Charlie Manx raised an eyebrow. “There’s only one way to find out. To stand aside and leave Lily in the care of her mother. Perhaps we should check back on her in a few years, see how much her mother will charge us for a turn with her. Maybe she will offer us a two-for-one special!”
Lily had backed all the way to the porch.
From inside, her mother shouted again, her voice hoarse, angry. It sounded to Bing Partridge very like the voice of a drunk with a hangover. A grating, ignorant voice.
“Lily! Get in here right now or I’m givin’ your eggs to the damn dog!”
“Bitch,” Bing Partridge whispered.
“I am inclined to agree, Bing,” Manx said. “When the daughter comes with me to Christmasland, the mother will have to be dealt with as well. It would be better, really, if the mother and the daughter disappeared together. I’d rather not take Ms. Carter with me to Christmasland, but perhaps you could find some use for her. Although I can think of only one use to which she is really suited. In any event, it is no matter to me. Her mother simply cannot be seen again. And, when you consider what she will do to her daughter someday, if left to her own devices . . . well, I won’t shed any tears for her!”
Bing’s heart beat rapidly and lightly behind his breastbone. His mouth was dry. He fumbled for the latch.
Charlie Manx seized his arm, just as he had done when he was helping Bing across the ice in the Graveyard of What Might Be.
“Where are you going, Bing?” Charlie asked.
Bing turned a wild look upon the man beside him. “What are we waiting for? Let’s go in there. Let’s go in right now and save the girl!”
“No,” Charlie said. “Not now. There are preparations to make. Our moment will come, soon enough.”
Bing stared at Charlie Manx with wonder . . . and a certain degree of reverence.

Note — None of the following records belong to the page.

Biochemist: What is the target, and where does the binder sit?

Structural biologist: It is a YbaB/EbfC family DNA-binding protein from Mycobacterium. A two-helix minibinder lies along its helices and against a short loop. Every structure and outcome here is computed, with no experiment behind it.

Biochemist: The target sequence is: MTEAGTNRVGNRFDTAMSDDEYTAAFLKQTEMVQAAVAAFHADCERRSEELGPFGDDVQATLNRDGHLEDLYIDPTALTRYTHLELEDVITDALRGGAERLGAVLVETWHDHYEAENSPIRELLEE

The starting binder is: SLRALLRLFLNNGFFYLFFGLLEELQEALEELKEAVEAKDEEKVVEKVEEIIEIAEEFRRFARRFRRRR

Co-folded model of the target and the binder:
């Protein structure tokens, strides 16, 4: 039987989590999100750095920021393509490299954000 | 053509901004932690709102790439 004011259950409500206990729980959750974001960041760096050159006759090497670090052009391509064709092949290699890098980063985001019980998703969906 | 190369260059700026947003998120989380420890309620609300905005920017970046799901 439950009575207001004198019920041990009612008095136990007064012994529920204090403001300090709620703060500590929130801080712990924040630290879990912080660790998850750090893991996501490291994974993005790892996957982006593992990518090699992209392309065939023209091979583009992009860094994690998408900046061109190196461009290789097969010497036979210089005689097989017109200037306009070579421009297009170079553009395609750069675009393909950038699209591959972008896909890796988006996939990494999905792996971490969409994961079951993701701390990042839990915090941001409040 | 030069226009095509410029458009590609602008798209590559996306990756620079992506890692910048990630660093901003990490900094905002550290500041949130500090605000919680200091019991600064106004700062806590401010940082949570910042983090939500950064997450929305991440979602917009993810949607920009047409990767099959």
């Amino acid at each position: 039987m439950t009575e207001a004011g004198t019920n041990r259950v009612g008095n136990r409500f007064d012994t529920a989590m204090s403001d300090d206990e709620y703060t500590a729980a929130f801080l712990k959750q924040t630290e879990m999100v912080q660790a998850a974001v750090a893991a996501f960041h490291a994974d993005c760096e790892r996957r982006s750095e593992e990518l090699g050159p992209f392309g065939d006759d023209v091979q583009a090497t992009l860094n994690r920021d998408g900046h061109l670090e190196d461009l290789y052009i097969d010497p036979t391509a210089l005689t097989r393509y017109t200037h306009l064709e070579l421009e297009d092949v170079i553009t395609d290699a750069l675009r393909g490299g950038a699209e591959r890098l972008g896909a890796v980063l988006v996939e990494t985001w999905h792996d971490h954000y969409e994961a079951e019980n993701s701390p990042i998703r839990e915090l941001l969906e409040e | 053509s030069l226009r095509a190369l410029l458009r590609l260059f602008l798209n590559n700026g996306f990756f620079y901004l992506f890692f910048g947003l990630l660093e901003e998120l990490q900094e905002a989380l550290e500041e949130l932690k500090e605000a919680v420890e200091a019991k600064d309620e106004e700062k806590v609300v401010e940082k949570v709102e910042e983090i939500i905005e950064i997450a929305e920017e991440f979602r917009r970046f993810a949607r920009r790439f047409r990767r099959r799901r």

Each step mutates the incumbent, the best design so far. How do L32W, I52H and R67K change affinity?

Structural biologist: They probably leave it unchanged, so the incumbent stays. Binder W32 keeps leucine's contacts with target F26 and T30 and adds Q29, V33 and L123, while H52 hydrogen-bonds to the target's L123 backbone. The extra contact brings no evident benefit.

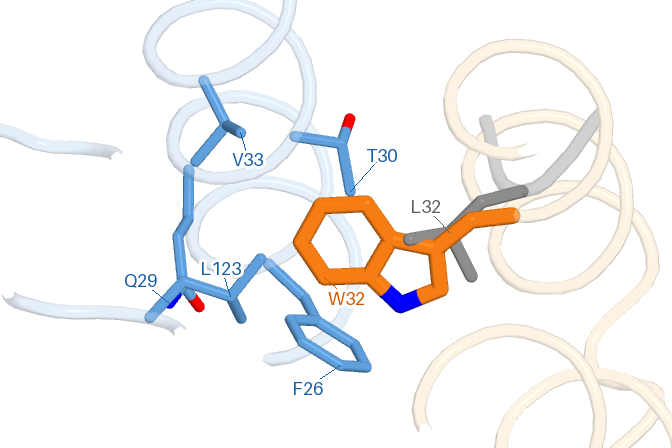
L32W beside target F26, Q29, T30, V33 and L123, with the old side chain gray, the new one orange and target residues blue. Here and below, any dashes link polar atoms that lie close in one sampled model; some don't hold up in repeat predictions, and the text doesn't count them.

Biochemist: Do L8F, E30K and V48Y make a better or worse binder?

“Oh,” Charlie Manx said. “And, Bing. Mothers can put up an awful racket when they think their daughters are being taken from them, even very wicked mothers like Ms. Carter.”
Bing nodded.
“Do you think you could get us some sevoflurane from your place of employment?” Manx said. “You might want to bring your gun and your gasmask, too. I am sure they will come in handy.”